Measurable function: Given two measurable spaces $(\Omega_1, \mathcal{F}_1)$ and $(\Omega_2, \mathcal{F}_2)$, $g:\Omega_1 \longrightarrow \Omega_2$ is called a measurable function if
$$\forall A: A \in \mathcal{F}_2 \Longrightarrow g^{-1}(A) \in \mathcal{F}_1.$$
Expectation of measurable functions: Let $\mathbf{X}$ be a continuous r.v. with density function $f$ and with respect to the probability space $(\Omega,\mathcal{F},\mathrm{P})$. If $g(x)$ is a measurable function and bounded (i.e. $\mathrm{E} \left[|g(x)| \right]<\infty$), then 
$$\mathrm{E} \left[|g(\mathbf{X})| \right]= \int_{-\infty}^{\infty}g(x)f(x) \mathrm{d} x.$$
A stochastic process is called a Martingle, if the following conditions hold

• $(\mathbf{X_t},\mathcal{F_t})$ is a measurable space, $\forall t$.
• $\mathrm{E} \left[\mathbf{X_t}\right]< \infty, \forall t$
• $\mathrm{E} \left[\mathbf{X_t}| \mathcal{F_s}\right]=\mathbf{X_s}, \forall t \geq s$

Example: A card is dealt face down at random from a complete deck of 52 playing cards. Tom has a portfolio of £3, he bets £1 on the card being a ``Queen'' and the remaining £2 on the card being a red card with pay-off odds 12:1 and 1:1 respectively.

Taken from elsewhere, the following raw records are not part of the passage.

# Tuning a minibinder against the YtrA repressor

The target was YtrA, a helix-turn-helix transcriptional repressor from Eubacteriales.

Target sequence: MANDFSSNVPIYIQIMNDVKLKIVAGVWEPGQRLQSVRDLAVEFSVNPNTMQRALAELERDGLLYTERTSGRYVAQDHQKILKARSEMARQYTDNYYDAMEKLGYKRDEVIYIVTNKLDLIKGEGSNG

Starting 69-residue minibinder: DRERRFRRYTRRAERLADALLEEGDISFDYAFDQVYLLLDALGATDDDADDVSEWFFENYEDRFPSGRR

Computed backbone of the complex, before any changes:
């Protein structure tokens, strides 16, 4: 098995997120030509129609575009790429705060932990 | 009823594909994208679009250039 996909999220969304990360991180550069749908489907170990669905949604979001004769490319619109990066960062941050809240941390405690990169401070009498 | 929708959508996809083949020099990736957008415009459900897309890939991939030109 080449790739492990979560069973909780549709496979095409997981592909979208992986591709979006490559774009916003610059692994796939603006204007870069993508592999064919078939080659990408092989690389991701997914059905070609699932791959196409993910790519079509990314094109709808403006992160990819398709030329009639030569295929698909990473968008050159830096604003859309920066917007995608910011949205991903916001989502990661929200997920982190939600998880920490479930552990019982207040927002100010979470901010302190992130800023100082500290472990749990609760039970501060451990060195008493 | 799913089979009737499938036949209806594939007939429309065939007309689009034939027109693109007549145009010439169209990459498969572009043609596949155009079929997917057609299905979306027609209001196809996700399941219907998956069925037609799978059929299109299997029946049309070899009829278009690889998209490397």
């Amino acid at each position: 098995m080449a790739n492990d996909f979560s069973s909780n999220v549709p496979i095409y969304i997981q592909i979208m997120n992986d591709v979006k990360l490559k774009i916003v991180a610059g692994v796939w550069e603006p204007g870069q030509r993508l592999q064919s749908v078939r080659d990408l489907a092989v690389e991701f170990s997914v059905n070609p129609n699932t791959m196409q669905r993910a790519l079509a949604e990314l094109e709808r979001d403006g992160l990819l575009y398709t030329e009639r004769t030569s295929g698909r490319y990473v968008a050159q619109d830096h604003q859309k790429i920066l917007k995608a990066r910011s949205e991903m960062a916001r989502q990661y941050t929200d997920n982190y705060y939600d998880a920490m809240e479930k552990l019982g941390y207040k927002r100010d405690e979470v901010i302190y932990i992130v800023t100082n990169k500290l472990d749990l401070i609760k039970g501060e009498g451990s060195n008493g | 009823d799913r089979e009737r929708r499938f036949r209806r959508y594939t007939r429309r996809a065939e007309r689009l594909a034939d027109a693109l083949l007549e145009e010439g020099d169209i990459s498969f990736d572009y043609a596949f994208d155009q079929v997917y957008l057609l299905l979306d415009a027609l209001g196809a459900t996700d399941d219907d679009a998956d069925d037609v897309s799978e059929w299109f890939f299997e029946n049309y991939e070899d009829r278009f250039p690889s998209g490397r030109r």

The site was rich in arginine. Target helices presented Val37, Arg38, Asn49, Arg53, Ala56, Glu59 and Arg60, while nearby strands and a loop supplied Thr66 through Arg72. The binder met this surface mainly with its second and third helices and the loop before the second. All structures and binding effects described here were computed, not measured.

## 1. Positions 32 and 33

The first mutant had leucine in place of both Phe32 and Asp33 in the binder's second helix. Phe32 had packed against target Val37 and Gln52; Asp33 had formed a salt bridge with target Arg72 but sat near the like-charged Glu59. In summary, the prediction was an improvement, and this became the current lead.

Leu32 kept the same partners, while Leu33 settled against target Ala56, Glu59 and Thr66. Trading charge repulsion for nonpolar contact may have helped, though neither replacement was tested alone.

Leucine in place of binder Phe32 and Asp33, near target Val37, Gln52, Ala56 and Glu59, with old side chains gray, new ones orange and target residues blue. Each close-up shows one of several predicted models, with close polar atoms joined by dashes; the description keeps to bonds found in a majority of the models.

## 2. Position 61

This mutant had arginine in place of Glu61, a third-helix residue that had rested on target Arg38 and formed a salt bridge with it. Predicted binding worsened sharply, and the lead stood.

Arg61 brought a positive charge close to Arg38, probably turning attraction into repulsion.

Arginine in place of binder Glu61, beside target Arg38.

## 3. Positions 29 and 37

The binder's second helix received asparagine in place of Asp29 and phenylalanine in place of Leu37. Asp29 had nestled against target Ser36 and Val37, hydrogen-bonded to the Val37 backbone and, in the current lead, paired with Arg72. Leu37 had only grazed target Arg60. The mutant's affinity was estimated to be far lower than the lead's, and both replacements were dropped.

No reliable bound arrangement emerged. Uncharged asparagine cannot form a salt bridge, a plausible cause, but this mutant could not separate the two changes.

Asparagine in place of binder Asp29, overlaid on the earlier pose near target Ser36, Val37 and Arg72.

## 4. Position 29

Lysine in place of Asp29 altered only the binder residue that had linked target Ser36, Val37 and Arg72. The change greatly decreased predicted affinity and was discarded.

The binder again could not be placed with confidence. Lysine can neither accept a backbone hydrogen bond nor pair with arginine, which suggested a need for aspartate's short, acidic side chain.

1. What is the sample space $\Omega$?
2. Is the following $\mathcal{F}$ a σ-algebra? and why? 
3. $\mathcal{F}$ ={ $\phi$, The drawn card is a ``Queen'', is not a ``Queen'', is red, is black, is a ``Queen'' and red, is a ``Queen'' and black, is a ``Queen'' or red, is a ``Queen'' or black, is red or is not a ``Queen'', is black or is not a ``Queen", is not a ``Queen'' but black, is not a ``Queen'' but red, is either black or red }.
4.  Find the probability measure $\mathrm{P}:\mathcal{F} \rightarrow [0,1]$ on the above measure space $(\Omega,\mathcal{F})$. 
5. Model the portfolio value as a random variable $\mathbf{X}$ with $\mathbf{X}:\Omega \rightarrow \mathfrak{R}$.
6. Is the stochastic process $\mathbf{X_t}$ a martingale?
7.  Let event $A=$ {The drawn card is a ``Queen''} and event $B=$ {The drawn card is a red}, are events $A$ and $B$ independent?

---

References

1. Goldie C.M. , Probability and Statistics, Lecture notes, University of Sussex, 2011-2012.
   
2. John E. Freund's, Mathematical Statistics with Applications, Seventh Edition, 2004.
   
3. Oksendal B., Stochastic Differential Equations: An Introduction With Applications, 5th ed. Springer, 2000.